Für Sportstudierende ist auch die Praxis wichtiger Bestandteil ihrer Ausbildung. Foto: picture-alliance
Für Sportstudierende ist auch die Praxis wichtiger Bestandteil ihrer Ausbildung. Foto: picture-alliance

Der Brief im Wortlaut:

Im Zuge der Auswirkungen der Covid-19-Pandemie in Deutschland hat sich die Hochschulrektorenkonferenz (HRK) frühzeitig für die Durchführung des Sommersemesters 2020 als Online-Semester mit digitalen Lehrveranstaltungen ausgesprochen und warnt aktuell vor einer frühzeitigen Rückkehr in den Präsenzmodus. Wir als Fakultätentag Sportwissenschaft respektieren und unterstützen dies ebenso wie alle länderseitigen Maßnahmen, die zur weiteren Eindämmung und zum baldigen Verschwinden der Pandemie beitragen können.

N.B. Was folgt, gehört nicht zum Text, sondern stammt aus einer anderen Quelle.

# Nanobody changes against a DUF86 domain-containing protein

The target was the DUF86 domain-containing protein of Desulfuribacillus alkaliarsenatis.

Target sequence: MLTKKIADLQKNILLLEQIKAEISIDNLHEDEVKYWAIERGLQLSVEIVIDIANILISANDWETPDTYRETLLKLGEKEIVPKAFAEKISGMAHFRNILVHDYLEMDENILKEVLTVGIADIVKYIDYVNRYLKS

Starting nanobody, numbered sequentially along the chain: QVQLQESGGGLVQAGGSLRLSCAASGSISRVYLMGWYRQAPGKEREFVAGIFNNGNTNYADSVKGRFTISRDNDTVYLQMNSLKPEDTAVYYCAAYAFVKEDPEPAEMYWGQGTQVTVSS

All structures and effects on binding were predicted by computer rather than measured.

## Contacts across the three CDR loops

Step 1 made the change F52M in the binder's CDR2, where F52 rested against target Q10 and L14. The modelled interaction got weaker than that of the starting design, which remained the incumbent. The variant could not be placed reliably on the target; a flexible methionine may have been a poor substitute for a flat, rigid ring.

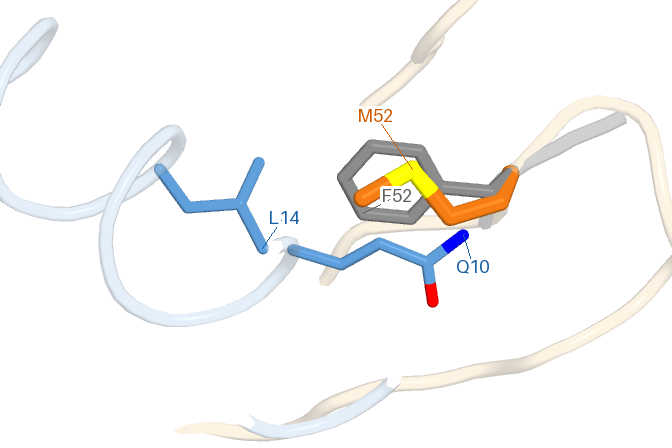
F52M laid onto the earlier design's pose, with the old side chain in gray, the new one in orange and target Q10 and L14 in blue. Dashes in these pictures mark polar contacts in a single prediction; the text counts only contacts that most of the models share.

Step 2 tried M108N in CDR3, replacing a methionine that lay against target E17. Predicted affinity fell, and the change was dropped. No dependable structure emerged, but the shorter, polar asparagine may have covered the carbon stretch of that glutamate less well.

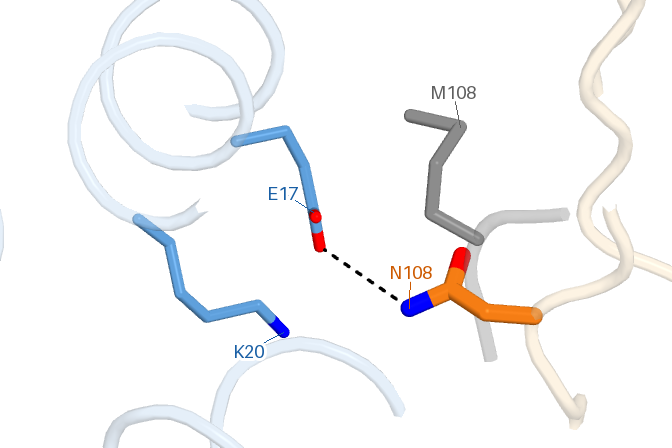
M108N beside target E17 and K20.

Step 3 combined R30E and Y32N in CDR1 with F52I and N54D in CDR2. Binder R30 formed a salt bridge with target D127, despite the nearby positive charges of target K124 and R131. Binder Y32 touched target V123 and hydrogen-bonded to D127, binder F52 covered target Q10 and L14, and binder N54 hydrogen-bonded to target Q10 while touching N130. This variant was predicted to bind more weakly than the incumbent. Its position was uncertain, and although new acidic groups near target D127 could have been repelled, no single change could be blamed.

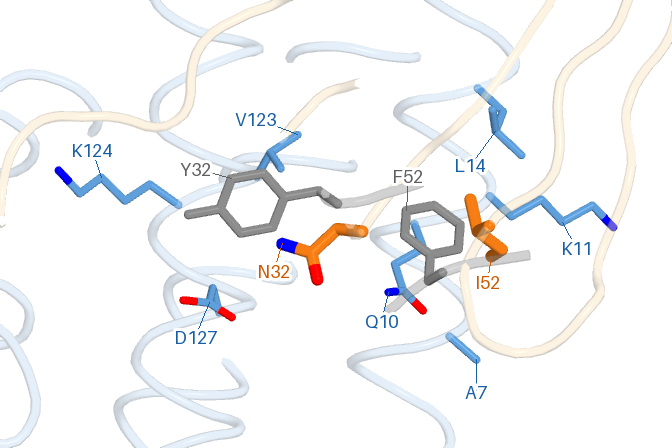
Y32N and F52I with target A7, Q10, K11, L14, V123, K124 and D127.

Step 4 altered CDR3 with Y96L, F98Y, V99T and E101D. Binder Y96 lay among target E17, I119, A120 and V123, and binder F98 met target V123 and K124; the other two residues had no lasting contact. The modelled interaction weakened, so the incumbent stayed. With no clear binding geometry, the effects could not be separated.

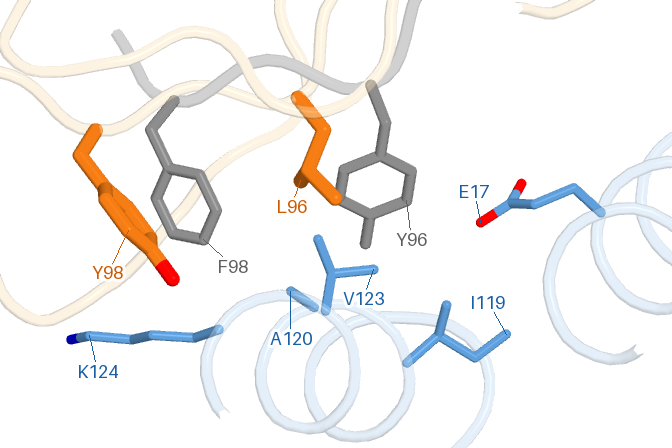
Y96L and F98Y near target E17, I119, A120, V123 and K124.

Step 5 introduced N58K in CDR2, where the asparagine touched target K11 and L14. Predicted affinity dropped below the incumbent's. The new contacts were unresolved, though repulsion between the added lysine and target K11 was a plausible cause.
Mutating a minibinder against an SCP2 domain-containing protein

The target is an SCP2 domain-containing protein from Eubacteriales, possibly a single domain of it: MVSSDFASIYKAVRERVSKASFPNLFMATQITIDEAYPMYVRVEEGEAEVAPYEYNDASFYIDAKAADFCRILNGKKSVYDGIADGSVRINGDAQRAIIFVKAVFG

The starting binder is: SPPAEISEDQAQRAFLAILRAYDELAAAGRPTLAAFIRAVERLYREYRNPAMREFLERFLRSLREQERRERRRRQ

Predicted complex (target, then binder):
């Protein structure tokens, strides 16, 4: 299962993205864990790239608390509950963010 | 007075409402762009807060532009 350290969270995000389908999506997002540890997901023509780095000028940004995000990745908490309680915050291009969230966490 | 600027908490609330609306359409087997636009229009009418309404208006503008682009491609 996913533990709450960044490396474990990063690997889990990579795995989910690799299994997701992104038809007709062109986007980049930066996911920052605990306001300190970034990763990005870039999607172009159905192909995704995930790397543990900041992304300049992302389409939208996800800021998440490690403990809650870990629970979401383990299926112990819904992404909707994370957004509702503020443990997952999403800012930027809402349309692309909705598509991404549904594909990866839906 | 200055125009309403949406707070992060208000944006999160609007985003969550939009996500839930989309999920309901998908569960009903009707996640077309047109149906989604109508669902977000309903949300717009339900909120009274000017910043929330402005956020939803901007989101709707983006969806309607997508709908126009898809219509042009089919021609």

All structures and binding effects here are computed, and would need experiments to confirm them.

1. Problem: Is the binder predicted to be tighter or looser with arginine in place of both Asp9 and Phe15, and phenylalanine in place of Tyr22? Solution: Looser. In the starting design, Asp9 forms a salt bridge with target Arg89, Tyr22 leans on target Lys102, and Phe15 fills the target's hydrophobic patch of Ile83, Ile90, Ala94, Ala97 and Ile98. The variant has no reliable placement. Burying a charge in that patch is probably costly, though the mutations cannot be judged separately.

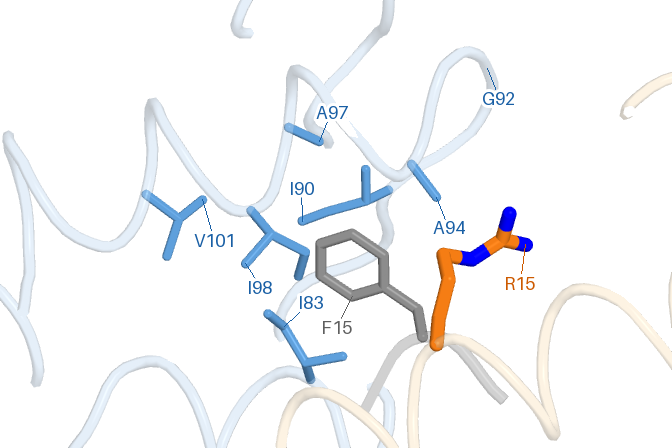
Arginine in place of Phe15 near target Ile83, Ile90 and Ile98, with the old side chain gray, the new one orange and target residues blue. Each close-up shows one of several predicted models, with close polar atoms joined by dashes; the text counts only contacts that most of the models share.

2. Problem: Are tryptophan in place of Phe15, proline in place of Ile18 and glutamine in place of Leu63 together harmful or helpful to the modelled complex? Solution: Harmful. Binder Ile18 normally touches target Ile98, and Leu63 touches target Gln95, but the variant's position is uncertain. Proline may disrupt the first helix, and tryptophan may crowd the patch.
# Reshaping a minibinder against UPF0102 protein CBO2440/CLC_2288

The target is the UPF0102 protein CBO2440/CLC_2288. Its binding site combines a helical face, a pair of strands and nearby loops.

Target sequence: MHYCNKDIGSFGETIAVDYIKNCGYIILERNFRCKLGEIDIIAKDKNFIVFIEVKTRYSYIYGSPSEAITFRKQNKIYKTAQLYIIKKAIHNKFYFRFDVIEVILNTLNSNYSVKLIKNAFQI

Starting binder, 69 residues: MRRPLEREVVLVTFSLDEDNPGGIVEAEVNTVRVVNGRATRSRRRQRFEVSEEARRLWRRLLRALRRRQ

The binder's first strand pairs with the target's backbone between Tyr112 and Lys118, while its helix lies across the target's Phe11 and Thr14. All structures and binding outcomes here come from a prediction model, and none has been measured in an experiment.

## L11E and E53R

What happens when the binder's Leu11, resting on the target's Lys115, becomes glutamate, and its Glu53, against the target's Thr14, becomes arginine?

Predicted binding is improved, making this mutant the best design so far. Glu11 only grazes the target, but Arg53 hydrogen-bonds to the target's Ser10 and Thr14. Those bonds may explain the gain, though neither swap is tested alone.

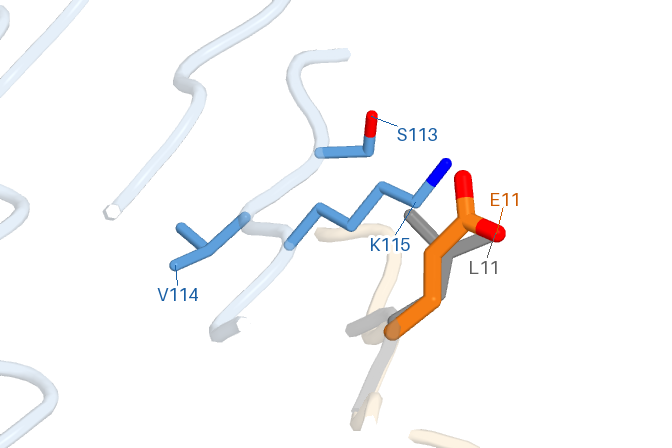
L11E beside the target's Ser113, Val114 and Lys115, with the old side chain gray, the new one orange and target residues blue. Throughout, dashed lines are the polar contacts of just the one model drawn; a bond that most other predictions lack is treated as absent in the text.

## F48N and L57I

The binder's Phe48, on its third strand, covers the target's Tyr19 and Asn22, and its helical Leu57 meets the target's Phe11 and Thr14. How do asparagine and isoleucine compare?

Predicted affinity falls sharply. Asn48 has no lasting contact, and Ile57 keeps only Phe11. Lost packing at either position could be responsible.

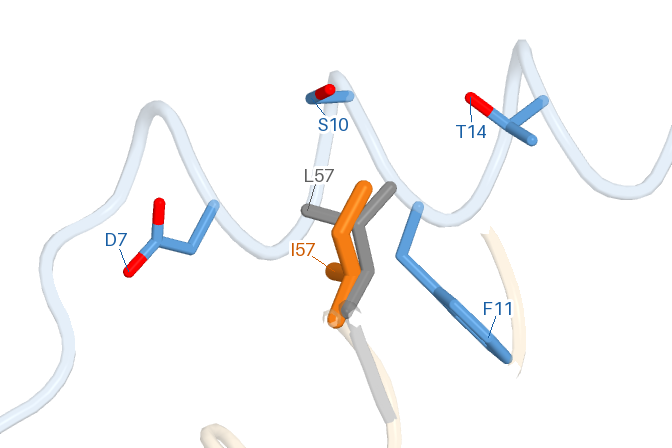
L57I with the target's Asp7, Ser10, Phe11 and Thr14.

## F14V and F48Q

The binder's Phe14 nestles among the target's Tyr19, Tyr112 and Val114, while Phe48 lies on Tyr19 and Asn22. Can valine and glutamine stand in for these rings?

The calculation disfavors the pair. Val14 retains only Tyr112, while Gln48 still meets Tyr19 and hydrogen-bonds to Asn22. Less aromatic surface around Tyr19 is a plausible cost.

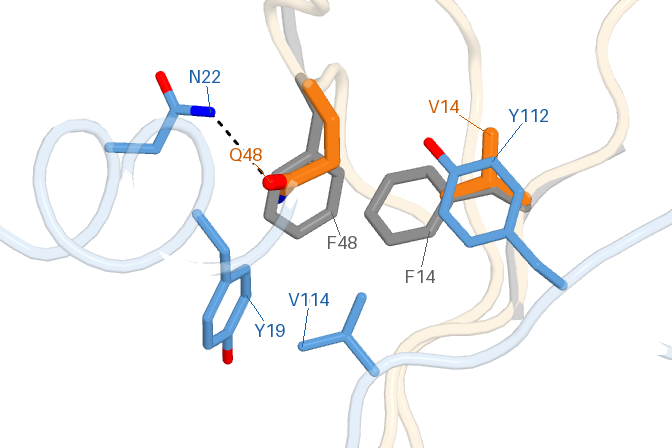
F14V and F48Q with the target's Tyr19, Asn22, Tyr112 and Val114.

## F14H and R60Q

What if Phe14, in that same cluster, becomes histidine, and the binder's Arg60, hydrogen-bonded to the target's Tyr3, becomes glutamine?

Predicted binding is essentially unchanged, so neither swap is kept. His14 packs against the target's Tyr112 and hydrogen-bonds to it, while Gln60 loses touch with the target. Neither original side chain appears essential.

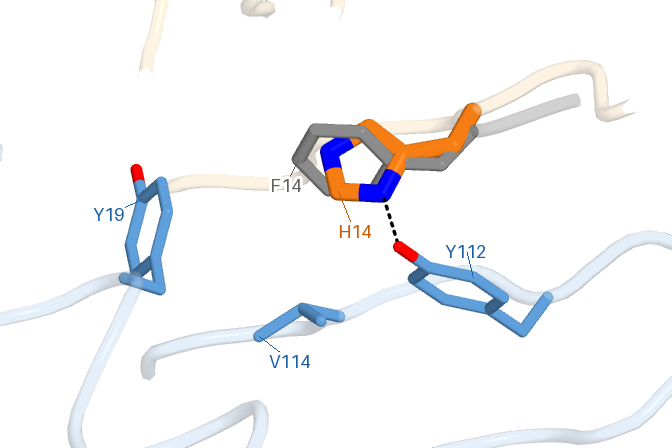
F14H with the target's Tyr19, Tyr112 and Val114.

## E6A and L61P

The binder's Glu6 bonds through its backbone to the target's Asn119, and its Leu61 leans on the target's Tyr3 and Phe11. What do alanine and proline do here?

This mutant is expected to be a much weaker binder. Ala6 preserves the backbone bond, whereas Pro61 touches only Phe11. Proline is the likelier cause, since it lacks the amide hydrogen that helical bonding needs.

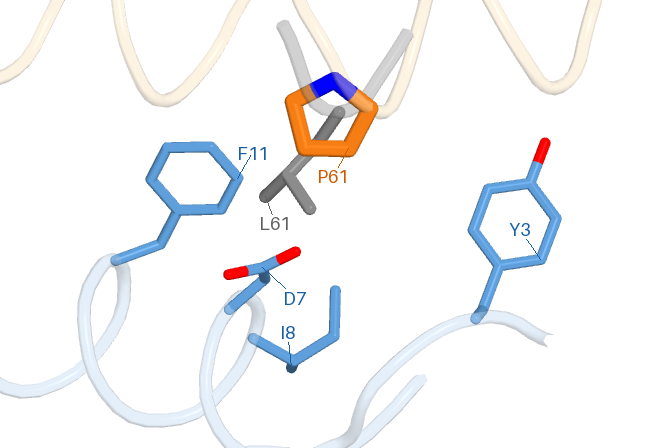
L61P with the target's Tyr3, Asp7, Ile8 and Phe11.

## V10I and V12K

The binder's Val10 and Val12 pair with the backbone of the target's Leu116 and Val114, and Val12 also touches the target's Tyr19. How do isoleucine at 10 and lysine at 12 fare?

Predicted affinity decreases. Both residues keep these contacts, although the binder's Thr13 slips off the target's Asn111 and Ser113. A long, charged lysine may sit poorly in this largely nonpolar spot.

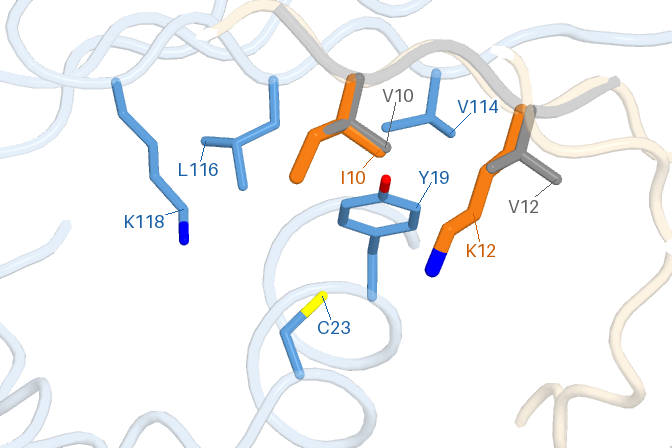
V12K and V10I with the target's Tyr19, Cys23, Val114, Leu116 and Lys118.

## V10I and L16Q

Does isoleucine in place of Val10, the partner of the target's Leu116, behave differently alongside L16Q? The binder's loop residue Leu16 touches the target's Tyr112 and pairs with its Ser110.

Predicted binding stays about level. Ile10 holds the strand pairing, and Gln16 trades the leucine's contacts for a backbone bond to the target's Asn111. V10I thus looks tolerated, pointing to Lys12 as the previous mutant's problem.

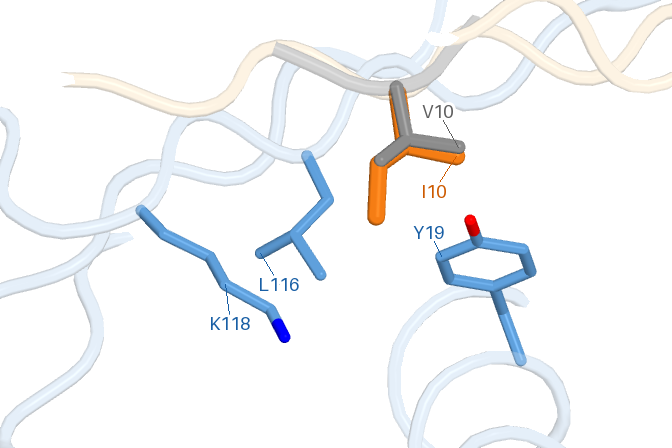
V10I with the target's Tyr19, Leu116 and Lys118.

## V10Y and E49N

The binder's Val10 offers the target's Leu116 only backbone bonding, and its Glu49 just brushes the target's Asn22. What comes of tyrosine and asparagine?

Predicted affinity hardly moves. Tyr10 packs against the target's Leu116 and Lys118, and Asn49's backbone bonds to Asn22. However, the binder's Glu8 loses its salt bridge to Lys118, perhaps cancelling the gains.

Gleichzeitig ist es uns als Fachvertretung ein wichtiges Anliegen darauf hinzuweisen, dass die Sportwissenschaft bzw. der Sport als Studienfach von den Einschränkungen an den Hochschulen in Lehre und Forschung in besonderer Weise betroffen ist. Insofern nehmen wir mit Verwunderung zur Kenntnis, dass selbst in den jüngsten Verlautbarungen der HRK zwar an mehreren Stellen von den Musik- und Kunsthochschulen, nicht aber vom Fach Sport bzw. Sportwissenschaft die Rede ist. Das Fach Sport bzw. Sportwissenschaft studieren gegenwärtig an den rund 60 Fakultäten (z. B. in München, Leipzig, Bochum) und Instituten der Universitäten (z. B. in Mainz, Frankfurt, Hamburg, Jena) einschließlich der Pädagogischen Hochschulen (z. B. in Baden-Württemberg) knapp 30.000 junge Menschen, davon rund die Hälfte in den verschiedenen Lehramtsstudiengängen. Die Deutsche Sporthochschule Köln ist mit über 6.000 Studierenden die größte Lehr- und Forschungseinrichtung in unserem Fach in Deutschland.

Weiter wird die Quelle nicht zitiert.